Saya mengajak bicara orang tua dari anak yang memiliki kondisi khusus, namun, ia tidak percaya bila anaknya bisa melakukan tindakan yang dikeluhkan oleh orang tua lain. Suasana diskusi saat itu sungguh menegangkan karena salah bicara sedikit saja bisa menimbulkan keributan antarorang tua.

Akhirnya, kami semua sepakat untuk membuat buku catatan kejadian yang akan ditulis oleh semua murid di kelas bila anak dengan kondisi khusus tersebut “berulah”. Setelah beberapa hari, orang tua murid tersebut pun akhirnya percaya dan mengubah sikapnya.

Saat menghadapi situasi sulit seperti itu, saya berusaha untuk tidak menyerah dan berdiskusi dengan teman.
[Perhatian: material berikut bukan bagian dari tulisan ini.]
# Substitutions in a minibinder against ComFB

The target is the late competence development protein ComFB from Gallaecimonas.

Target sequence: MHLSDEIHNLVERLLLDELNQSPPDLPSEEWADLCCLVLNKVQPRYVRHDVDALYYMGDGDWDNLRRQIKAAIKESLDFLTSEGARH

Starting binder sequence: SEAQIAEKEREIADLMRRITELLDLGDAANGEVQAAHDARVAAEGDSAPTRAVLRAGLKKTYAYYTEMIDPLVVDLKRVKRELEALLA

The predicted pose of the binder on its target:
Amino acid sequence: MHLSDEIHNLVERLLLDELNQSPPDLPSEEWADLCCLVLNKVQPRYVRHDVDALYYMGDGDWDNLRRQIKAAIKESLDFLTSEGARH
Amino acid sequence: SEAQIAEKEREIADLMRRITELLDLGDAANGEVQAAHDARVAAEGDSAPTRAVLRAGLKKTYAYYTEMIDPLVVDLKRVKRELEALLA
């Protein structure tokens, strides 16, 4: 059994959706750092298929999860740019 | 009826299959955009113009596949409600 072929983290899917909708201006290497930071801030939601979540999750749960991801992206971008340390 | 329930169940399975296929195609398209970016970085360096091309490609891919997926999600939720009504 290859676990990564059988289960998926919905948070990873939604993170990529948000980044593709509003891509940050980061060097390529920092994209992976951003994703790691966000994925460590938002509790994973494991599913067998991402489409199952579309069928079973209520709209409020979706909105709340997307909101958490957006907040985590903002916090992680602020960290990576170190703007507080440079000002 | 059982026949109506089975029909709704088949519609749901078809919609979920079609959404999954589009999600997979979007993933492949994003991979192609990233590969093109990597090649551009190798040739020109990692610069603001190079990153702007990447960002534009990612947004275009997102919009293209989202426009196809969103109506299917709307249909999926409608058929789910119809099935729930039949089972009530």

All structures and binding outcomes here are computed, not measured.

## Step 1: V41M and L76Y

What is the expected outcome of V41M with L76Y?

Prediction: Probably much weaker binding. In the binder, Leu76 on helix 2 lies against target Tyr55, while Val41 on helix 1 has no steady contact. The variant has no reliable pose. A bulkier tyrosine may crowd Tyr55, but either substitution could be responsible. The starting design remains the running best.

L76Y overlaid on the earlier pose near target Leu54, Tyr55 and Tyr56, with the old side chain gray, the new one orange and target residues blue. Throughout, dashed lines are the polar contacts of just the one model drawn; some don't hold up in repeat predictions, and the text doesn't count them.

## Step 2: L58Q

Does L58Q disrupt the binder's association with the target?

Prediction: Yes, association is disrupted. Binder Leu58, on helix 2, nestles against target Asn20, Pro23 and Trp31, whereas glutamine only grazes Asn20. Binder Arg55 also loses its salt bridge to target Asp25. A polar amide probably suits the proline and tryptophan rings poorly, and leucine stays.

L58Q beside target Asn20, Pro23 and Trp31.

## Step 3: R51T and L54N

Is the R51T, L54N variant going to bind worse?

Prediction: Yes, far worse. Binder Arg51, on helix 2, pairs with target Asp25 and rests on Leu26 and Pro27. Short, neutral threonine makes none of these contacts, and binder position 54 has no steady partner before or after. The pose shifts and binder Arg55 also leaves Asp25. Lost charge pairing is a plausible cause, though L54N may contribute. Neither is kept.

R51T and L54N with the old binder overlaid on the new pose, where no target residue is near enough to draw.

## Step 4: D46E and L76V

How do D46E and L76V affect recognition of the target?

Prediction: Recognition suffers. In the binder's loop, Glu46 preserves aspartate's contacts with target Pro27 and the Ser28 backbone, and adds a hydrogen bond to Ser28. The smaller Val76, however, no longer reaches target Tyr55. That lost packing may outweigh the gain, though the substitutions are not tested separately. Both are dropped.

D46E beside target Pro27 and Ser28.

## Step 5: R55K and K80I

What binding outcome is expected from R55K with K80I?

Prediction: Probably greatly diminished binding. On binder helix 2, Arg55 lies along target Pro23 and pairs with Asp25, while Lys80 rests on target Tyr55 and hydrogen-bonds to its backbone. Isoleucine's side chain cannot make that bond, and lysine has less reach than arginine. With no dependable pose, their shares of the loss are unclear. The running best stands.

Mereka berhasil memberikan motivasi kepada saya. Saya juga  mengisi waktu luang dengan melakukan hobi memancing untuk mengalihkan pikiran.

 

Menjadi Lebih Profesional

Selain menghadapi tantangan dari orang tua murid, pengalaman yang kurang mengenakkan lainnya terkait dengan senioritas. Terkadang masih ada guru yang memperlakukan guru lain berdasarkan “status” senior atau junior. Tetapi, saya berusaha untuk menerima saja sehingga tidak pernah menghadapi masalah yang berarti.

Saya anggap semua tekanan yang datang, baik dari orang tua murid maupun sesama guru, sebagai dorongan untuk membuat saya menjadi lebih profesional lagi dalam bekerja. Sebagai seorang profesional, kita harus bisa mengubah masalah menjadi ujian yang harus dituntaskan.

Saya berharap ke depannya bisa menjadi guru profesional yang tidak mudah terpengaruh oleh hal-hal negatif dari lingkungan kerja.

 

* Catatan ini ditulis oleh TBS, guru SD di Provinsi Jawa Tengah.

** Semua tulisan yang dipublikasikan dalam Catatan Perjalanan Guru merupakan pandangan penulis, telah melalui proses penyuntingan untuk keperluan penulisan populer, dan tidak mewakili pandangan Program RISE di Indonesia ataupun penyandang dana RISE.